Dividend exception—evidentiary standard
In applying the dividend exception of section 4501(e)(6), the Final Regulations retain the rebuttable presumption rule of the Proposed Regulations, but relax the evidentiary burden by eliminating the shareholder’s actual-reporting and mandatory-certification requirements and allowing rebuttal based on the corporation’s existing information and consistent treatment, with an optional shareholder’s certification safe harbor.
Except as noted below, the Final Regulations apply to (i) repurchases occurring after December 31, 2022 and (ii) issuances and provisions of stock during taxable years ending after December 31, 2022. Certain rules that were not described in prior guidance (including Notice 2023‑2) and specific rules relating to section 4501(d) covered corporations apply only to repurchases, issuances, and provisions occurring after April 12, 2024, with taxpayers being eligible to elect early application of the relevant provisions of the Final Regulations to transactions occurring on or before April 12, 2024 and after December 31, 2022, provided that the taxpayer consistently applies such provisions of the Final Regulations.
As discussed in more detail below, taxpayers who overpaid the Excise Tax may file for a refund. Taxpayers should consider whether prior transactions—such as taxable transactions or reorganizations in which gain (but not loss) was recognized under section 356—that were reported as “repurchases” may be exempt under the Final Regulations and, if so, whether those taxpayers are entitled to a refund.

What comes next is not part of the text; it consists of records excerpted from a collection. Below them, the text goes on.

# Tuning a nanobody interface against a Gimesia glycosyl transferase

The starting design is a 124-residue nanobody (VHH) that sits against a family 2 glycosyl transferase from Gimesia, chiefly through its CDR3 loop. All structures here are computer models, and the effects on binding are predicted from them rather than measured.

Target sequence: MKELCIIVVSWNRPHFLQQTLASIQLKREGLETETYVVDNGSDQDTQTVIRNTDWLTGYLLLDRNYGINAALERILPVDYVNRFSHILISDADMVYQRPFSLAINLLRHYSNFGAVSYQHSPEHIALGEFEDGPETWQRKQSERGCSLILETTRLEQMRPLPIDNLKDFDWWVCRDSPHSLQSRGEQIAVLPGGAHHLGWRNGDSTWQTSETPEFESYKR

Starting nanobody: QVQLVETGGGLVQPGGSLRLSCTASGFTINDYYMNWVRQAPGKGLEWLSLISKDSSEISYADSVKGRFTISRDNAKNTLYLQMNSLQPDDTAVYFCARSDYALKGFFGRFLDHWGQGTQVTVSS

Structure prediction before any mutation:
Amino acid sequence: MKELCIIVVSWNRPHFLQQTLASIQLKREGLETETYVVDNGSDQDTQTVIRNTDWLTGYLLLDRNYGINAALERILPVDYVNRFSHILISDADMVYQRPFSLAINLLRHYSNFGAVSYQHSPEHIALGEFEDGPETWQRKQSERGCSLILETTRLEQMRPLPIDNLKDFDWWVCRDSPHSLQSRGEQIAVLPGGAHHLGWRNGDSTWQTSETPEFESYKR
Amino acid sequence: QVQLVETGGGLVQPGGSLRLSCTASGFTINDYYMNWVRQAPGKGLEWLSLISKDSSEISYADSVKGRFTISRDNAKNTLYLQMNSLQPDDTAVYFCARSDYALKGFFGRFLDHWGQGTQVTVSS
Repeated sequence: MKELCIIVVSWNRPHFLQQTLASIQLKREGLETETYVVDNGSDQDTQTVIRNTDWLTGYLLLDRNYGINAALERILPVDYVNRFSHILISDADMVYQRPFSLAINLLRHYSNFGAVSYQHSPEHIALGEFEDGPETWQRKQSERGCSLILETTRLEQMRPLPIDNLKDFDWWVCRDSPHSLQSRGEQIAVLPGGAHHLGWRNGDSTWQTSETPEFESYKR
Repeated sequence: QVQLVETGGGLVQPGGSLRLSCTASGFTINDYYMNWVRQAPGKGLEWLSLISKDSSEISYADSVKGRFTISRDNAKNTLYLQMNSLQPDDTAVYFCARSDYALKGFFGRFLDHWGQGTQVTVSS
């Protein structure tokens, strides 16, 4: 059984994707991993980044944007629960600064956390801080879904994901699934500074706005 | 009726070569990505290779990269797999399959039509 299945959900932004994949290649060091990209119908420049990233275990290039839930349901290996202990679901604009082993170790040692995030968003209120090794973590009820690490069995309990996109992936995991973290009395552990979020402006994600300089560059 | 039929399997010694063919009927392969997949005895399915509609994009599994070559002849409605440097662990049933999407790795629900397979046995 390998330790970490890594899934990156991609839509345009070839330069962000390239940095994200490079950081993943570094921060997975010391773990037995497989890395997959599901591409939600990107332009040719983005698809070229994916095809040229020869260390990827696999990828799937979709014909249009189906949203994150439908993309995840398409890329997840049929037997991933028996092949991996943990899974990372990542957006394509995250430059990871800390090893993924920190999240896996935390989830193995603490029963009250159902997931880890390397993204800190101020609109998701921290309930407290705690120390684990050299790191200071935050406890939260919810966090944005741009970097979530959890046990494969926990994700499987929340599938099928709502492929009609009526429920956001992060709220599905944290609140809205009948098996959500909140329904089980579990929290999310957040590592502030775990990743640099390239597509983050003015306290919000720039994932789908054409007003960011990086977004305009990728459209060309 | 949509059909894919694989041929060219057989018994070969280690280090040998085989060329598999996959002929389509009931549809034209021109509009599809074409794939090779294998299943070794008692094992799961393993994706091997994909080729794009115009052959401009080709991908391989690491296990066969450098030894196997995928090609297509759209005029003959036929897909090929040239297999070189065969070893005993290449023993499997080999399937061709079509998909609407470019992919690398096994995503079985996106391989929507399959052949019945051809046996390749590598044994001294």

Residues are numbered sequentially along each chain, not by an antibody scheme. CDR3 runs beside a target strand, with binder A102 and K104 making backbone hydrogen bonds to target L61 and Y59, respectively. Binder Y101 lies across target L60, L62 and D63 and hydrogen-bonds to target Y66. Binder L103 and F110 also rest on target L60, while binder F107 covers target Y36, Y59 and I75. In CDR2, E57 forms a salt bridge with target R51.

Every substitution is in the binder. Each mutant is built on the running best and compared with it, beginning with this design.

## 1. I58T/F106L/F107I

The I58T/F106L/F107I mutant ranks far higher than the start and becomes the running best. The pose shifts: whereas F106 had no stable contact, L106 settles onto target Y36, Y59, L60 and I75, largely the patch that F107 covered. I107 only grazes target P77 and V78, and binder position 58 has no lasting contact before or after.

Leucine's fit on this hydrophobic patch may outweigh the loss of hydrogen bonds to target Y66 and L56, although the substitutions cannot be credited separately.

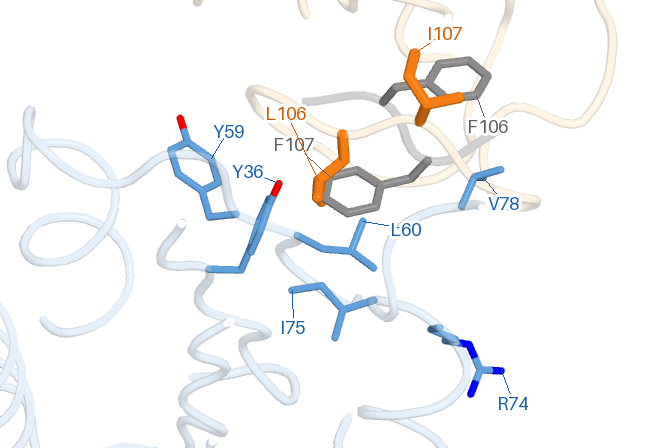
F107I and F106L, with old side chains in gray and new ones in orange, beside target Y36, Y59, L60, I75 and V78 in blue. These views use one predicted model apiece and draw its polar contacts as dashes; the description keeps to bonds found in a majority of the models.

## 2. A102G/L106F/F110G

General explanation of Section 4501
Section 4501 generally imposes the Excise Tax on publicly traded domestic corporations (under section 4501(b), such corporations are referred to as “covered corporations”) in an amount equal to 1% of the fair market value of any stock of the covered corporation that is (i) “repurchased” by the covered corporation after December 31, 2022 or (ii) purchased by a “specified affiliate”7 of the covered corporation (other than a foreign corporation or a foreign partnership (unless such partnership has a domestic entity as a direct or indirect partner)) after December 31, 2022 (other than a purchase from the covered corporation or a specified affiliate of the covered corporation).
The fair market value of the stock of the covered corporation treated as repurchased by such covered corporation (or purchased by a specified affiliate of such covered corporation) during a taxable year is reduced by the fair market value of any stock issued by such covered corporation during the taxable year (such rule, the “Netting Rule”).8 Section 4501(c)(1) defines a repurchase as (1) a redemption within the meaning of section 317(b) of stock of the covered corporation, and (2) any transaction which the Treasury Secretary deems to be economically similar (an “Economically Similar Transaction”).

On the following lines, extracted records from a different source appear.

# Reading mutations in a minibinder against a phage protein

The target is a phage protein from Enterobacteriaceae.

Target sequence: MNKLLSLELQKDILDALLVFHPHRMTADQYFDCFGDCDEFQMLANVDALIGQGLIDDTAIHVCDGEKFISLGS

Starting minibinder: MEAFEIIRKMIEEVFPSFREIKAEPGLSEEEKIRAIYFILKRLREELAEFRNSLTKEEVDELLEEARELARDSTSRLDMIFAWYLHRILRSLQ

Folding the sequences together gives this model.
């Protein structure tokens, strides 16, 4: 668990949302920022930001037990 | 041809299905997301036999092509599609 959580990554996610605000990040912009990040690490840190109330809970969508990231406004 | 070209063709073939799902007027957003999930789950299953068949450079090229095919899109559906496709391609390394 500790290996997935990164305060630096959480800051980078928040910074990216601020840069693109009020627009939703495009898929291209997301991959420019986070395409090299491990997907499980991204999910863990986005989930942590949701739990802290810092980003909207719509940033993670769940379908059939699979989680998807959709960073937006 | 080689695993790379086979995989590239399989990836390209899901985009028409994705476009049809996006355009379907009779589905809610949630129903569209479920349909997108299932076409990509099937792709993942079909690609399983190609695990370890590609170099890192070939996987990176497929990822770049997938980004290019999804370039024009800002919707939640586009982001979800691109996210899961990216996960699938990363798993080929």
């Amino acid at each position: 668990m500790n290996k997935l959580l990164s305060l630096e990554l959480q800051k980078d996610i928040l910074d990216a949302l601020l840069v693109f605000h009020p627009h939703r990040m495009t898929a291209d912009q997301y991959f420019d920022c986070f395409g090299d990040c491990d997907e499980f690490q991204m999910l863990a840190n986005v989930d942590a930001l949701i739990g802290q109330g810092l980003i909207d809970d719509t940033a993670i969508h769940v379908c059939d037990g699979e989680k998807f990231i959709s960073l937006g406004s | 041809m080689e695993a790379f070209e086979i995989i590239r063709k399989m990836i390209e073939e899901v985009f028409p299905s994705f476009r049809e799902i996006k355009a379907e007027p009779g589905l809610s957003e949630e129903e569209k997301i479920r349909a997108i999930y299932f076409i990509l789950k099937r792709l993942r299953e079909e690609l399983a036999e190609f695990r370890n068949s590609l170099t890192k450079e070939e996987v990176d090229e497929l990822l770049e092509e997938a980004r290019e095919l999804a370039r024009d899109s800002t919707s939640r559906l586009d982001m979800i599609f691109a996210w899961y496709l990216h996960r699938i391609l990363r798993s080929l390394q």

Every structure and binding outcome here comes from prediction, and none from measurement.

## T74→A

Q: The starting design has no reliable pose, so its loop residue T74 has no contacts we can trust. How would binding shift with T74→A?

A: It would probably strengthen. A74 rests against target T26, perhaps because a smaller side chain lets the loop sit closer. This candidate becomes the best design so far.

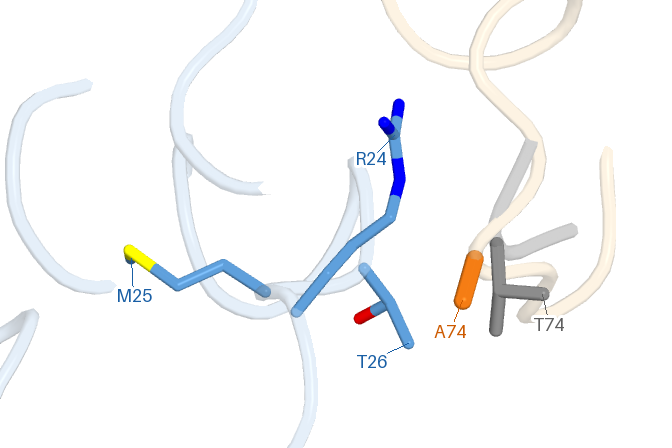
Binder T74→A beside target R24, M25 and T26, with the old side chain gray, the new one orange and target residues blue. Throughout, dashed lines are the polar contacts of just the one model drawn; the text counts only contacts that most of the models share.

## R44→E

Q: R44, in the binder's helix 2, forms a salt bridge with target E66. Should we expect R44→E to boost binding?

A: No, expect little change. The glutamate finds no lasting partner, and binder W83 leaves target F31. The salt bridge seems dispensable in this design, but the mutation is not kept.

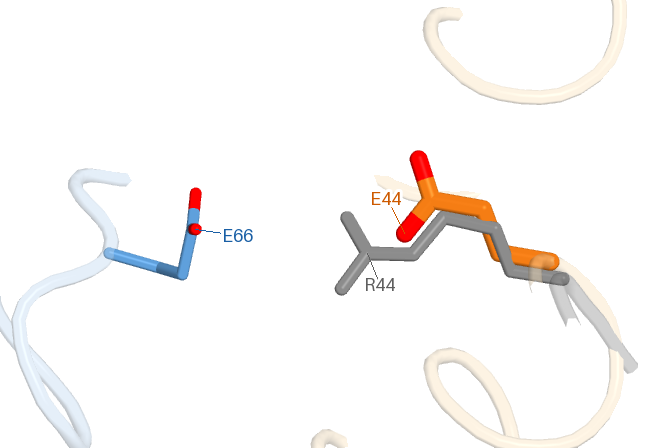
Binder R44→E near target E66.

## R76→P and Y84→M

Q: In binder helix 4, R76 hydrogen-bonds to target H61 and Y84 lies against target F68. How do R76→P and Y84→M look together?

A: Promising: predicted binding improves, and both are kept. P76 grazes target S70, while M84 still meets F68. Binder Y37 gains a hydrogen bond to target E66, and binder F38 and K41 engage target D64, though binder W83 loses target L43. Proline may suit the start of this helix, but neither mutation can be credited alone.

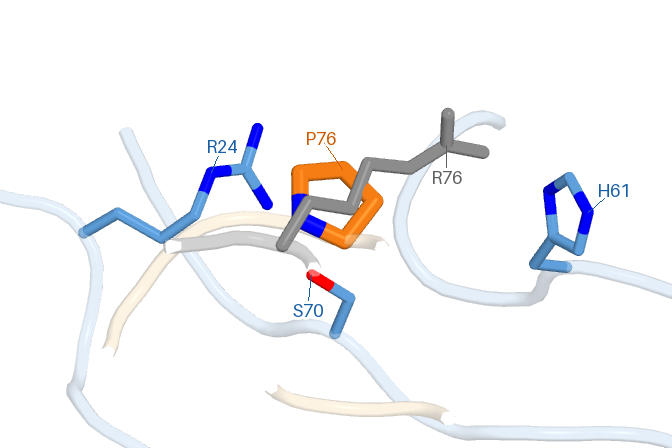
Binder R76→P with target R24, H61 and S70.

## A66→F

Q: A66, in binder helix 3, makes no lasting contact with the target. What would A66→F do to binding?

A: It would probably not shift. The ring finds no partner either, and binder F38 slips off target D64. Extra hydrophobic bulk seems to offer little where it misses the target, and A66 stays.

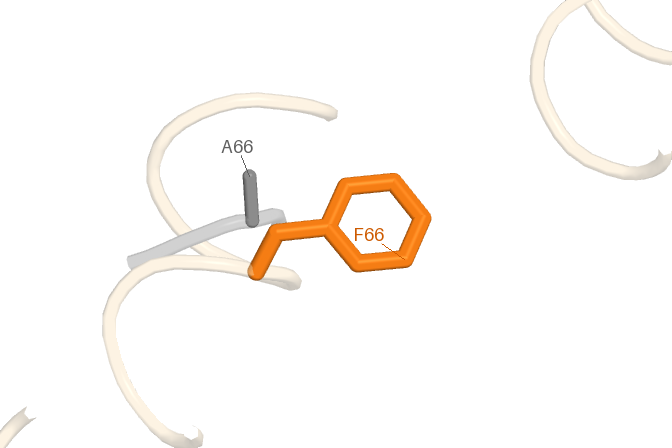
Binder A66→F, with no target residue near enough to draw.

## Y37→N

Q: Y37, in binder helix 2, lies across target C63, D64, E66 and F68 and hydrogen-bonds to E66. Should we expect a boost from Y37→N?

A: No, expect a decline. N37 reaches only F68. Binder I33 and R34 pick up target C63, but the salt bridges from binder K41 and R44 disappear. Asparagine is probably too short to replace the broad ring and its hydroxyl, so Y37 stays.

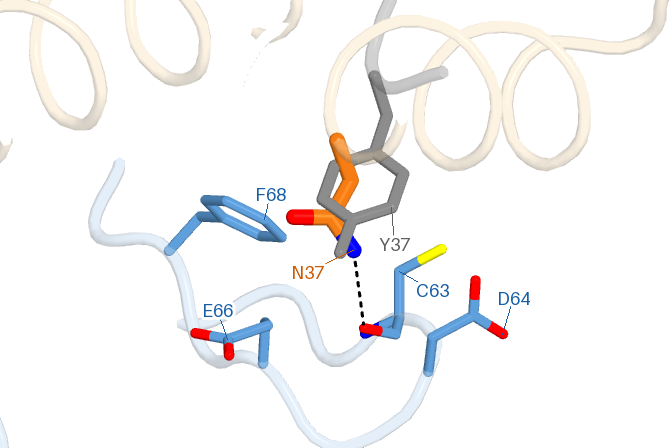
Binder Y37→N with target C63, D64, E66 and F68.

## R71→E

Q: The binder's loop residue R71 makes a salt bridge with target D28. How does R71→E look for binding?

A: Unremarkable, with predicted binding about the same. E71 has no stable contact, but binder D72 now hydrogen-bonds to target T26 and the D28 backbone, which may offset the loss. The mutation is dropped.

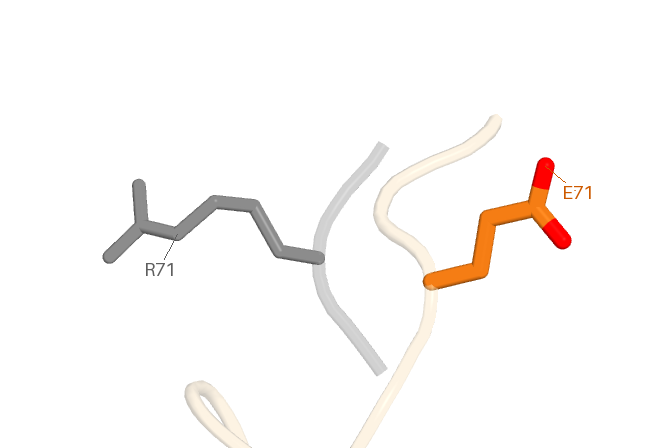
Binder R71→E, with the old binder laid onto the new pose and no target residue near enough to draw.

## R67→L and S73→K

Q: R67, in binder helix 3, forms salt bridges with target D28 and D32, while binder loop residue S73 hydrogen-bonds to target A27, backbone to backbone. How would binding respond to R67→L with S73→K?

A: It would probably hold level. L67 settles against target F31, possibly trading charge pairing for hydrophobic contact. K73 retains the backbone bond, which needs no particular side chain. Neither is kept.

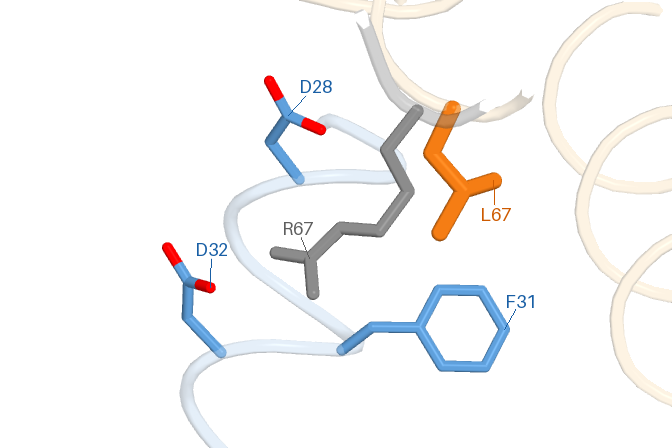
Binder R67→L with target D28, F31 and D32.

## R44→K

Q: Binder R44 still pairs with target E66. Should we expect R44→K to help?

While the Excise Tax generally only applies to stock repurchases by publicly traded domestic corporations, it may also apply to stock repurchases by publicly traded foreign corporations in two circumstances. Under section 4501(d), the Excise Tax applies where (i) a “covered surrogate foreign corporation”9 repurchases its own stock or (ii) a specified affiliate of the covered surrogate foreign corporation purchases the stock of the covered surrogate foreign corporation. Additionally, the Excise Tax applies where the stock of an “applicable foreign corporation”10 is purchased by a specified affiliate of the applicable foreign corporation that is (i) a domestic corporation, (ii) a domestic partnership or (iii) a foreign partnership with at least one domestic entity as a direct or indirect partner.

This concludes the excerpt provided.